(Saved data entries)

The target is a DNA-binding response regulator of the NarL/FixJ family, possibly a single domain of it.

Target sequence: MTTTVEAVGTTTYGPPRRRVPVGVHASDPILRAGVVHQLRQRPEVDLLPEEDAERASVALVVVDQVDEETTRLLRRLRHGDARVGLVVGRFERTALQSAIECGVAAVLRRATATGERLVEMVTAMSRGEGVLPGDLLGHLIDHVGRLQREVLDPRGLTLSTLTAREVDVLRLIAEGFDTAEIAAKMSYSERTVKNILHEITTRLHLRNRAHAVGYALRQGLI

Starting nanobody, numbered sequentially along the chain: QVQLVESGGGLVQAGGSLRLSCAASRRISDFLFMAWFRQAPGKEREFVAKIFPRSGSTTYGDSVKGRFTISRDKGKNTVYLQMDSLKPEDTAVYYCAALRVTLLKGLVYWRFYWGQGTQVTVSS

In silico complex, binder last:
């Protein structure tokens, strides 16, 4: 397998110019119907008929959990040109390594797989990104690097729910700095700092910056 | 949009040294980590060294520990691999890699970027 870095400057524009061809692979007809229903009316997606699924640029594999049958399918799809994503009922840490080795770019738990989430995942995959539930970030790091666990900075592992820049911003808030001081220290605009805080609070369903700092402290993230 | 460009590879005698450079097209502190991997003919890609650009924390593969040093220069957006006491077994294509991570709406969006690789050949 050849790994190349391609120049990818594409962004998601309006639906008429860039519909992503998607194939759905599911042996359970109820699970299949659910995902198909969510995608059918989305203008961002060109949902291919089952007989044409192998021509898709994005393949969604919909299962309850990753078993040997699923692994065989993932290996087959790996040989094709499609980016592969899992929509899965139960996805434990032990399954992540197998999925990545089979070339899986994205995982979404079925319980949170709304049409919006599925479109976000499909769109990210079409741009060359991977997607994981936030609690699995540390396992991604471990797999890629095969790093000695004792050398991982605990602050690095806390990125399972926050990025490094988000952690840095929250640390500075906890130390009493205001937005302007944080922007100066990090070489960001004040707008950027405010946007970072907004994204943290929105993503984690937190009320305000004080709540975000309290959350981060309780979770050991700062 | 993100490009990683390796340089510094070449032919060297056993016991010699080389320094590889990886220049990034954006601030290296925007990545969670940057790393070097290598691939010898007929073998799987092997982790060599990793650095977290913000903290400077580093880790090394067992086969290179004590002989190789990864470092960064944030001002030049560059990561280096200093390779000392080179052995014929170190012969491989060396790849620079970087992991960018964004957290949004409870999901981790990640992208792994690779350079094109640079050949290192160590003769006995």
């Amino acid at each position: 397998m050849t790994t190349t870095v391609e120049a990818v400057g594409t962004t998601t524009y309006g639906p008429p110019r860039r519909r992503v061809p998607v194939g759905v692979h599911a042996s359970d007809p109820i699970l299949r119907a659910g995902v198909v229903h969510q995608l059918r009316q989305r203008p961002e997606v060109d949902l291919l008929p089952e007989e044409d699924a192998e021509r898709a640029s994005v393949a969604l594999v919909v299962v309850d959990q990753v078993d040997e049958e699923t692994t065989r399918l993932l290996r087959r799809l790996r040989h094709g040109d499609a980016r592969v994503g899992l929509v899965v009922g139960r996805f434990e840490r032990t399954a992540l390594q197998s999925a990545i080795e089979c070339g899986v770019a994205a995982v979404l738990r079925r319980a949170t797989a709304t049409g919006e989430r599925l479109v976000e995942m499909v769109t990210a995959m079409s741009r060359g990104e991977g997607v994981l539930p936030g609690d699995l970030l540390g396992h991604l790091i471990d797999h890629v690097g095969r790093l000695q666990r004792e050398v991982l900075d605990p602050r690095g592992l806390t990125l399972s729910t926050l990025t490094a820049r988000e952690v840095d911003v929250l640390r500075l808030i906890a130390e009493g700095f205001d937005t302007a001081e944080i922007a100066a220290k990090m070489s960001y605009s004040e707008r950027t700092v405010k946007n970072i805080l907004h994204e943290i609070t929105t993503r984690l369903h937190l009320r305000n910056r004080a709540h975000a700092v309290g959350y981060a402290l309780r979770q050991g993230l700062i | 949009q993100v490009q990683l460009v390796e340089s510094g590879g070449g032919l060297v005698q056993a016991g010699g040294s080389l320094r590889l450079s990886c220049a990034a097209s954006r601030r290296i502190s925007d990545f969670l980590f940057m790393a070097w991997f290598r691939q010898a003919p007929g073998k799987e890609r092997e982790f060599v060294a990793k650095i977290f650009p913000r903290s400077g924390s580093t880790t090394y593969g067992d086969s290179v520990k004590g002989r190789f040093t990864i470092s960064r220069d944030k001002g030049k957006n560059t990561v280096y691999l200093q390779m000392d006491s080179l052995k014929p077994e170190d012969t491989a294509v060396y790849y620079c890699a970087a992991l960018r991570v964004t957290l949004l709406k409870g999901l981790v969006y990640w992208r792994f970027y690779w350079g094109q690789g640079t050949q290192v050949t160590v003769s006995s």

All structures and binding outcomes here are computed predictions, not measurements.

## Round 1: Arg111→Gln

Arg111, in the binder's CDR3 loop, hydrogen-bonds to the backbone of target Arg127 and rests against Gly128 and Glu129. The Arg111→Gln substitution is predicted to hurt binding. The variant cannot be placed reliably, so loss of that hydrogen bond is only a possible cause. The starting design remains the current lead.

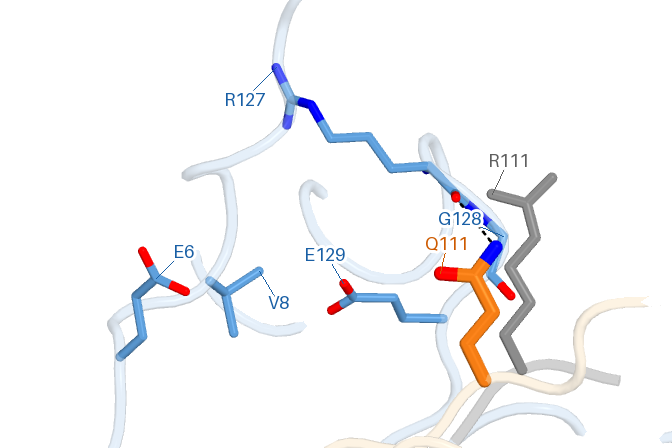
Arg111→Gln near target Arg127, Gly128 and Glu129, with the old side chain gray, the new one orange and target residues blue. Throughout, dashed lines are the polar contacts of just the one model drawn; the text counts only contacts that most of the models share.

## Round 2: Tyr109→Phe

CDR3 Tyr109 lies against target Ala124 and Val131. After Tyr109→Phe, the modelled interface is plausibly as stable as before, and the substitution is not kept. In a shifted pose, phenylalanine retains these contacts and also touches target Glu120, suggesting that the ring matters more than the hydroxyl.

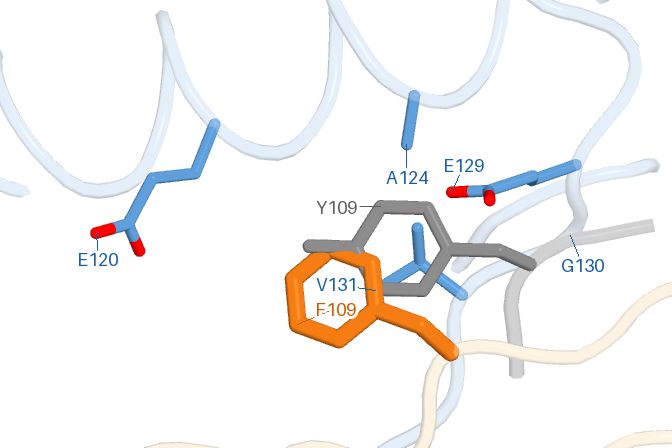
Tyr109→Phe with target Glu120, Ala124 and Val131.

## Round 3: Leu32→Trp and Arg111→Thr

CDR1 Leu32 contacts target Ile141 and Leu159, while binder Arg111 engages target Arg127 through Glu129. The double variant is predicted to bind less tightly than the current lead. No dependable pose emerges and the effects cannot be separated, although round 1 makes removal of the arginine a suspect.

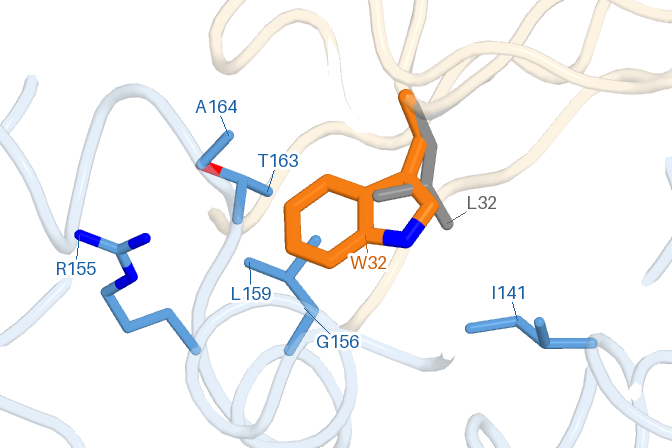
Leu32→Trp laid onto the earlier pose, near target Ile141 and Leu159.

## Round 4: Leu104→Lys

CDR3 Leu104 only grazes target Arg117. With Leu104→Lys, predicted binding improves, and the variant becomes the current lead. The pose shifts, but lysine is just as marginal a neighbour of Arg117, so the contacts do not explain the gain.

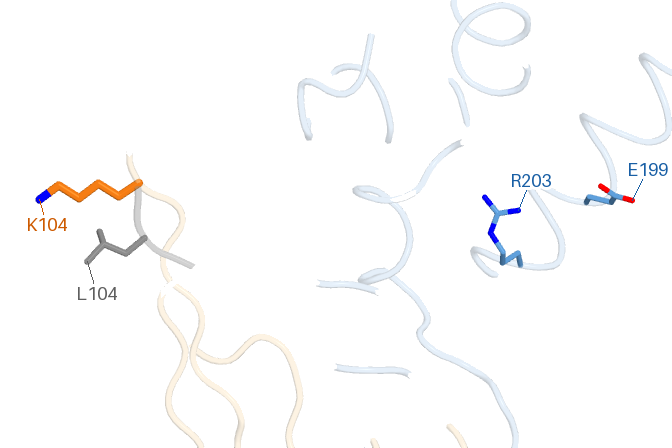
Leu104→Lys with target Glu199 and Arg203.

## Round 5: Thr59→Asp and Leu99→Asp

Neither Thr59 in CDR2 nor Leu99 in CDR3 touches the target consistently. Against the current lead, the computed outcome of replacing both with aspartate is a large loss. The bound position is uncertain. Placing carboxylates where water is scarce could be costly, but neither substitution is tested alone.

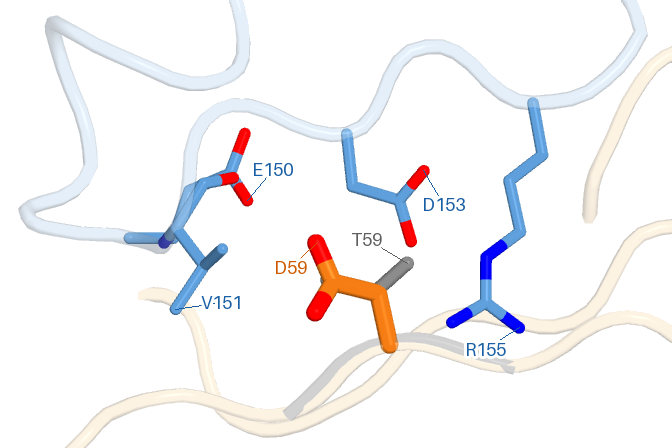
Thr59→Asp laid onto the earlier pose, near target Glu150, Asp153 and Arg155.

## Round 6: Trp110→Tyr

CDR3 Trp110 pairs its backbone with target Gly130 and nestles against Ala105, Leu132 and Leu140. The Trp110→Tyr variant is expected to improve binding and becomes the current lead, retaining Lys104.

§ **Exercise directions**:
Write out the records in full and exactly, omitting the pictures they hold.

§ **Response area**:
The target is a DNA-binding response regulator of the NarL/FixJ family, possibly a single domain of it.

Target sequence: MTTTVEAVGTTTYGPPRRRVPVGVHASDPILRAGVVHQLRQRPEVDLLPEEDAERASVALVVVDQVDEETTRLLRRLRHGDARVGLVVGRFERTALQSAIECGVAAVLRRATATGERLVEMVTAMSRGEGVLPGDLLGHLIDHVGRLQREVLDPRGLTLSTLTAREVDVLRLIAEGFDTAEIAAKMSYSERTVKNILHEITTRLHLRNRAHAVGYALRQGLI

Starting nanobody, numbered sequentially along the chain: QVQLVESGGGLVQAGGSLRLSCAASRRISDFLFMAWFRQAPGKEREFVAKIFPRSGSTTYGDSVKGRFTISRDKGKNTVYLQMDSLKPEDTAVYYCAALRVTLLKGLVYWRFYWGQGTQVTVSS

In silico complex, binder last:
């Protein structure tokens, strides 16, 4: 397998110019119907008929959990040109390594797989990104690097729910700095700092910056 | 949009040294980590060294520990691999890699970027 870095400057524009061809692979007809229903009316997606699924640029594999049958399918799809994503009922840490080795770019738990989430995942995959539930970030790091666990900075592992820049911003808030001081220290605009805080609070369903700092402290993230 | 460009590879005698450079097209502190991997003919890609650009924390593969040093220069957006006491077994294509991570709406969006690789050949 050849790994190349391609120049990818594409962004998601309006639906008429860039519909992503998607194939759905599911042996359970109820699970299949659910995902198909969510995608059918989305203008961002060109949902291919089952007989044409192998021509898709994005393949969604919909299962309850990753078993040997699923692994065989993932290996087959790996040989094709499609980016592969899992929509899965139960996805434990032990399954992540197998999925990545089979070339899986994205995982979404079925319980949170709304049409919006599925479109976000499909769109990210079409741009060359991977997607994981936030609690699995540390396992991604471990797999890629095969790093000695004792050398991982605990602050690095806390990125399972926050990025490094988000952690840095929250640390500075906890130390009493205001937005302007944080922007100066990090070489960001004040707008950027405010946007970072907004994204943290929105993503984690937190009320305000004080709540975000309290959350981060309780979770050991700062 | 993100490009990683390796340089510094070449032919060297056993016991010699080389320094590889990886220049990034954006601030290296925007990545969670940057790393070097290598691939010898007929073998799987092997982790060599990793650095977290913000903290400077580093880790090394067992086969290179004590002989190789990864470092960064944030001002030049560059990561280096200093390779000392080179052995014929170190012969491989060396790849620079970087992991960018964004957290949004409870999901981790990640992208792994690779350079094109640079050949290192160590003769006995």
């Amino acid at each position: 397998m050849t790994t190349t870095v391609e120049a990818v400057g594409t962004t998601t524009y309006g639906p008429p110019r860039r519909r992503v061809p998607v194939g759905v692979h599911a042996s359970d007809p109820i699970l299949r119907a659910g995902v198909v229903h969510q995608l059918r009316q989305r203008p961002e997606v060109d949902l291919l008929p089952e007989e044409d699924a192998e021509r898709a640029s994005v393949a969604l594999v919909v299962v309850d959990q990753v078993d040997e049958e699923t692994t065989r399918l993932l290996r087959r799809l790996r040989h094709g040109d499609a980016r592969v994503g899992l929509v899965v009922g139960r996805f434990e840490r032990t399954a992540l390594q197998s999925a990545i080795e089979c070339g899986v770019a994205a995982v979404l738990r079925r319980a949170t797989a709304t049409g919006e989430r599925l479109v976000e995942m499909v769109t990210a995959m079409s741009r060359g990104e991977g997607v994981l539930p936030g609690d699995l970030l540390g396992h991604l790091i471990d797999h890629v690097g095969r790093l000695q666990r004792e050398v991982l900075d605990p602050r690095g592992l806390t990125l399972s729910t926050l990025t490094a820049r988000e952690v840095d911003v929250l640390r500075l808030i906890a130390e009493g700095f205001d937005t302007a001081e944080i922007a100066a220290k990090m070489s960001y605009s004040e707008r950027t700092v405010k946007n970072i805080l907004h994204e943290i609070t929105t993503r984690l369903h937190l009320r305000n910056r004080a709540h975000a700092v309290g959350y981060a402290l309780r979770q050991g993230l700062i | 949009q993100v490009q990683l460009v390796e340089s510094g590879g070449g032919l060297v005698q056993a016991g010699g040294s080389l320094r590889l450079s990886c220049a990034a097209s954006r601030r290296i502190s925007d990545f969670l980590f940057m790393a070097w991997f290598r691939q010898a003919p007929g073998k799987e890609r092997e982790f060599v060294a990793k650095i977290f650009p913000r903290s400077g924390s580093t880790t090394y593969g067992d086969s290179v520990k004590g002989r190789f040093t990864i470092s960064r220069d944030k001002g030049k957006n560059t990561v280096y691999l200093q390779m000392d006491s080179l052995k014929p077994e170190d012969t491989a294509v060396y790849y620079c890699a970087a992991l960018r991570v964004t957290l949004l709406k409870g999901l981790v969006y990640w992208r792994f970027y690779w350079g094109q690789g640079t050949q290192v050949t160590v003769s006995s």

All structures and binding outcomes here are computed predictions, not measurements.

## Round 1: Arg111→Gln

Arg111, in the binder's CDR3 loop, hydrogen-bonds to the backbone of target Arg127 and rests against Gly128 and Glu129. The Arg111→Gln substitution is predicted to hurt binding. The variant cannot be placed reliably, so loss of that hydrogen bond is only a possible cause. The starting design remains the current lead.

Arg111→Gln near target Arg127, Gly128 and Glu129, with the old side chain gray, the new one orange and target residues blue. Throughout, dashed lines are the polar contacts of just the one model drawn; the text counts only contacts that most of the models share.

## Round 2: Tyr109→Phe

CDR3 Tyr109 lies against target Ala124 and Val131. After Tyr109→Phe, the modelled interface is plausibly as stable as before, and the substitution is not kept. In a shifted pose, phenylalanine retains these contacts and also touches target Glu120, suggesting that the ring matters more than the hydroxyl.

Tyr109→Phe with target Glu120, Ala124 and Val131.

## Round 3: Leu32→Trp and Arg111→Thr

CDR1 Leu32 contacts target Ile141 and Leu159, while binder Arg111 engages target Arg127 through Glu129. The double variant is predicted to bind less tightly than the current lead. No dependable pose emerges and the effects cannot be separated, although round 1 makes removal of the arginine a suspect.

Leu32→Trp laid onto the earlier pose, near target Ile141 and Leu159.

## Round 4: Leu104→Lys

CDR3 Leu104 only grazes target Arg117. With Leu104→Lys, predicted binding improves, and the variant becomes the current lead. The pose shifts, but lysine is just as marginal a neighbour of Arg117, so the contacts do not explain the gain.

Leu104→Lys with target Glu199 and Arg203.

## Round 5: Thr59→Asp and Leu99→Asp

Neither Thr59 in CDR2 nor Leu99 in CDR3 touches the target consistently. Against the current lead, the computed outcome of replacing both with aspartate is a large loss. The bound position is uncertain. Placing carboxylates where water is scarce could be costly, but neither substitution is tested alone.

Thr59→Asp laid onto the earlier pose, near target Glu150, Asp153 and Arg155.

## Round 6: Trp110→Tyr

CDR3 Trp110 pairs its backbone with target Gly130 and nestles against Ala105, Leu132 and Leu140. The Trp110→Tyr variant is expected to improve binding and becomes the current lead, retaining Lys104.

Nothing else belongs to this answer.